The Treasury argues that higher interest rates on deposits will also encourage consumer spending in China, another way to reduce imbalances.
“We’re going to encourage China to move more quickly in lifting the ceiling on interest rates on bank deposits in order to put more money into Chinese consumers’ pockets,” Loevinger said at a briefing last week in Washington.
Investors are betting the yuan’s rise may be limited over the next 12 months. Twelve-month non-deliverable yuan forwards dropped 0.81 percent last week to 6.3520 per dollar on May 6, their biggest weekly loss of the year, on speculation that China won’t allow faster appreciation to reduce inflation.
John Frisbie, president of the U.S.-China Business Council, said support for a stronger yuan among Chinese leaders has increased in the past year.
“The strong hand has switched over to those who are saying that the exchange rate can help us fight inflation,” Frisbie said in a telephone interview. He said his group, whose members include companies such as Apple Inc., JPMorgan Chase & Co. and Coca-Cola Co., wants China to resume opening its financial services sector to allow more foreign investment.
The American Chamber of Commerce in China said last month that foreign banks play an “insignificant role” in China.
Foreign lenders’ market share in China has dropped since the government first opened the industry in December 2006. Banks such as New York-based Citigroup Inc. and London-based HSBC Holdings Plc want to tap household and corporate savings that reached $10 trillion in January as China overtook Japan to become the world’s second-biggest economy.
The U.S. has delayed its semi-annual foreign-exchange report, which had been due on April 15, until after this week’s meetings. The previous report, due on Oct. 15, 2010, was released on Feb. 4 and declined to brand China a currency manipulator while saying the No. 2 U.S. trading partner has made “insufficient” progress on allowing the yuan to rise.
The yuan goes beyond the U.S. and China to become “a multilateral issue, in terms of the impact on Brazil, Korea, Thailand and India,” said Edwin Truman, a former Federal Reserve and Treasury official who is now a senior fellow at the Peterson Institute for International Economics.

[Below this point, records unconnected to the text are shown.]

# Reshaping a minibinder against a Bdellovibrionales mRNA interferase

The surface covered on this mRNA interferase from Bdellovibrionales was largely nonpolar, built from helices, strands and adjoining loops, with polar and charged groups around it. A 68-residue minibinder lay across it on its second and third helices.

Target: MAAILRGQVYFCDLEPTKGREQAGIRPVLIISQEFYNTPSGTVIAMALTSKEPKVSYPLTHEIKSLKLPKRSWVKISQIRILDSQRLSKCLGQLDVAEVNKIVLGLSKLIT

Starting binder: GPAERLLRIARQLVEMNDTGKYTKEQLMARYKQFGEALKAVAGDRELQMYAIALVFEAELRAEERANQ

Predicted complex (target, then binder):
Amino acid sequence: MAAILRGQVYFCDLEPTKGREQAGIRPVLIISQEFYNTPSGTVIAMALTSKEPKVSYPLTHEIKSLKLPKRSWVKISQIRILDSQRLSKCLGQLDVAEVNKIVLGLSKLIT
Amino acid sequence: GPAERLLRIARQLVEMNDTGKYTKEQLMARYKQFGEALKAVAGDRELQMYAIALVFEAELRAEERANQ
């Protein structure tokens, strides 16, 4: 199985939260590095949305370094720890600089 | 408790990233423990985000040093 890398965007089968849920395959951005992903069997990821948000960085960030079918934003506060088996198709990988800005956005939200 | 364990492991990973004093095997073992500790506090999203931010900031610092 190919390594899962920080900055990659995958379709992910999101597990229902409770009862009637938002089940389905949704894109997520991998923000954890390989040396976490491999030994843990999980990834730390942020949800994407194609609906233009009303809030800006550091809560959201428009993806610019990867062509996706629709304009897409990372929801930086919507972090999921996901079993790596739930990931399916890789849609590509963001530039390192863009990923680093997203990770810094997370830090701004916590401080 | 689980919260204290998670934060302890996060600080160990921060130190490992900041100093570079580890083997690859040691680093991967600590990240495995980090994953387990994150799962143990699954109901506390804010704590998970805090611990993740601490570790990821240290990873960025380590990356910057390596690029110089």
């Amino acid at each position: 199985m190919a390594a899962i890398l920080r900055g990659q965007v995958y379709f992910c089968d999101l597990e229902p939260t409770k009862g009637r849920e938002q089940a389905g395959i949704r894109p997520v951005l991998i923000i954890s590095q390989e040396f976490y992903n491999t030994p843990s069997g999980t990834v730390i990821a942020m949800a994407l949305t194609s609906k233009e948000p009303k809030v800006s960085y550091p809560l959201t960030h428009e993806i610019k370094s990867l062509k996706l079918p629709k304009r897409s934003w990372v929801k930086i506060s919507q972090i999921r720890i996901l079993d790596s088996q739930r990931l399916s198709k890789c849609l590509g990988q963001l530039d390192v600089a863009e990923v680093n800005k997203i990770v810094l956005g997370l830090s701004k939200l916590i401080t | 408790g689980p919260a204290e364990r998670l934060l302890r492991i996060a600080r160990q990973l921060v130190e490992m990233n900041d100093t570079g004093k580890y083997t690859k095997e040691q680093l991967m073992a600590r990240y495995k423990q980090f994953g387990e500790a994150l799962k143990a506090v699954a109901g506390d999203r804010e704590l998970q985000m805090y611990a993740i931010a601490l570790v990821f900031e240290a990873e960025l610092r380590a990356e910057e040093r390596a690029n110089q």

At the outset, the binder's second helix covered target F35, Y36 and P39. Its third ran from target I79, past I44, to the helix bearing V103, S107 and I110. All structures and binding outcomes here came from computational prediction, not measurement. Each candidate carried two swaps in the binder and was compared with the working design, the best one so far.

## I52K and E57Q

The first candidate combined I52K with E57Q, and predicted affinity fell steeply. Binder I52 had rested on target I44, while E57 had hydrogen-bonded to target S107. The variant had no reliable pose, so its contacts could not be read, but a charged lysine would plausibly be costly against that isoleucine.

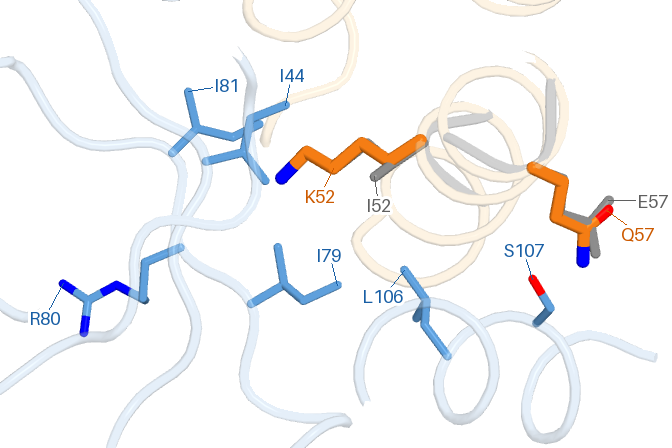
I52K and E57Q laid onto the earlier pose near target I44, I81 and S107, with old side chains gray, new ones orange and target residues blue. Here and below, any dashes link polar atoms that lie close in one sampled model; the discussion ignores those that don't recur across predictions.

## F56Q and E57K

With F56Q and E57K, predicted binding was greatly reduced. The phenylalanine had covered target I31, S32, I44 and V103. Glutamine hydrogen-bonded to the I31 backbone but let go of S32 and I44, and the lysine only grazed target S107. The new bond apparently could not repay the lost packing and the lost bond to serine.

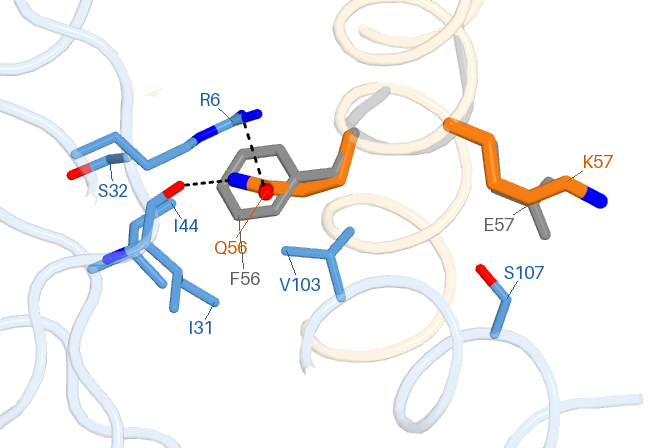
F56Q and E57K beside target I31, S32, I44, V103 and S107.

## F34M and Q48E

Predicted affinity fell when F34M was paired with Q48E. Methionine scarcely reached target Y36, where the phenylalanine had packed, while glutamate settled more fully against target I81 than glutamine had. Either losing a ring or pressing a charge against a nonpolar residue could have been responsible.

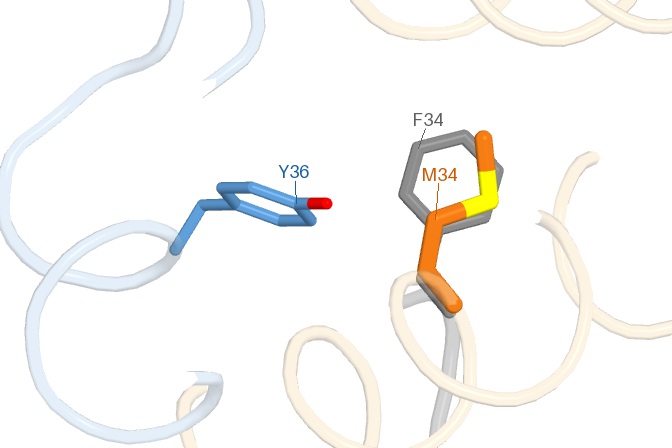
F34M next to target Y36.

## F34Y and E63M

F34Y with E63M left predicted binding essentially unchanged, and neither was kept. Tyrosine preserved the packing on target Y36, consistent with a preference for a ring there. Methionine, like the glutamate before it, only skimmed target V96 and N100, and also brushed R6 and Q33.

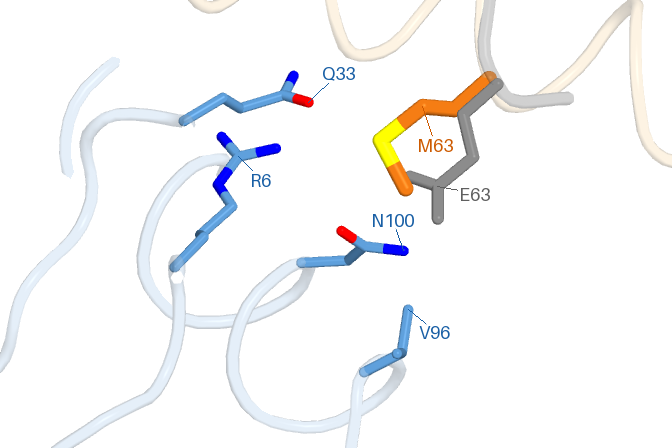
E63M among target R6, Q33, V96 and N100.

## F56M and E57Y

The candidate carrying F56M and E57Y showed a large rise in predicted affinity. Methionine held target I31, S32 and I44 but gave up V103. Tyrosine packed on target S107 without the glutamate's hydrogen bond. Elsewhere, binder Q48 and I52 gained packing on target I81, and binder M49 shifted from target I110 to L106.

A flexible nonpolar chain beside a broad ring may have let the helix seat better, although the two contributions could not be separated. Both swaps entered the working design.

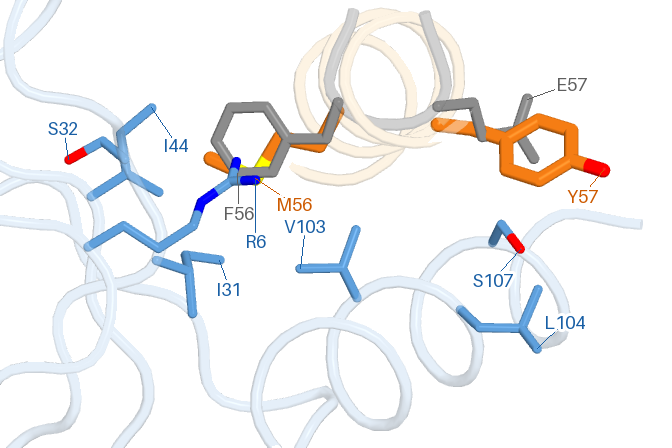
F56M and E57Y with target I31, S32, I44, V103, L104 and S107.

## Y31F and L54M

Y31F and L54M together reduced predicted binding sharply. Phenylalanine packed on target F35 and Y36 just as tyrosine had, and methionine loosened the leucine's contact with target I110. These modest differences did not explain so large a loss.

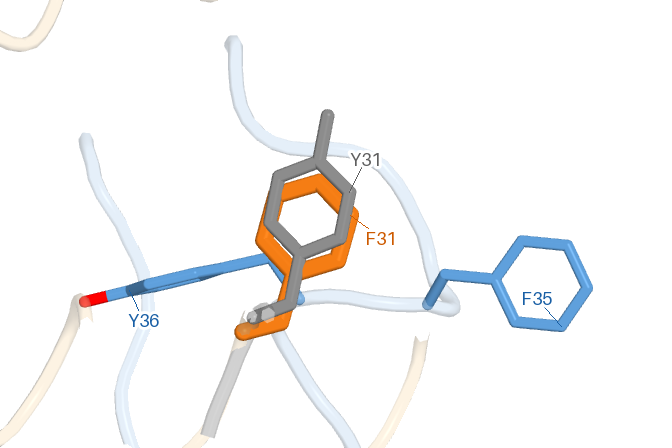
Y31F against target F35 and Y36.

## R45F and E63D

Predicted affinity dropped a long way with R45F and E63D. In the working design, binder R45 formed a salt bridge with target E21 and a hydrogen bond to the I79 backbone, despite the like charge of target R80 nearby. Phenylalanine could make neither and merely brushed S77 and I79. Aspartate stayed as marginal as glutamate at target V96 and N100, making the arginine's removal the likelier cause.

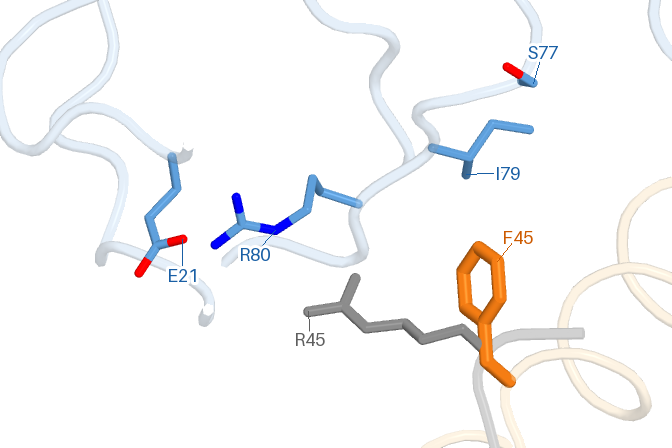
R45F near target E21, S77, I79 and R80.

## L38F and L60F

The “slow” appreciation of the yuan “relative to the dollar in an environment where the dollar is going down against other currencies is causing trouble for other countries and currencies,” Truman said.
Diplomats at the Strategic and Economic Dialogue also will discuss events in the Middle East, including military operations in Libya and the ramifications of the region’s popular uprisings.
Officials are likely to discuss efforts to revive six-party talks on North Korea’s nuclear program. Negotiations between the two Koreas, Russia, Japan, China and the U.S. stalled in December 2008 and tensions flared on the peninsula after North Korea’s Nov. 23 bombing of a South Korean island.
“We want to compare notes on where we stand with respect to North Korea, and we will be very clear on what our expectations are for moving forward,” Kurt Campbell, assistant secretary of state for East Asia, said on May 5.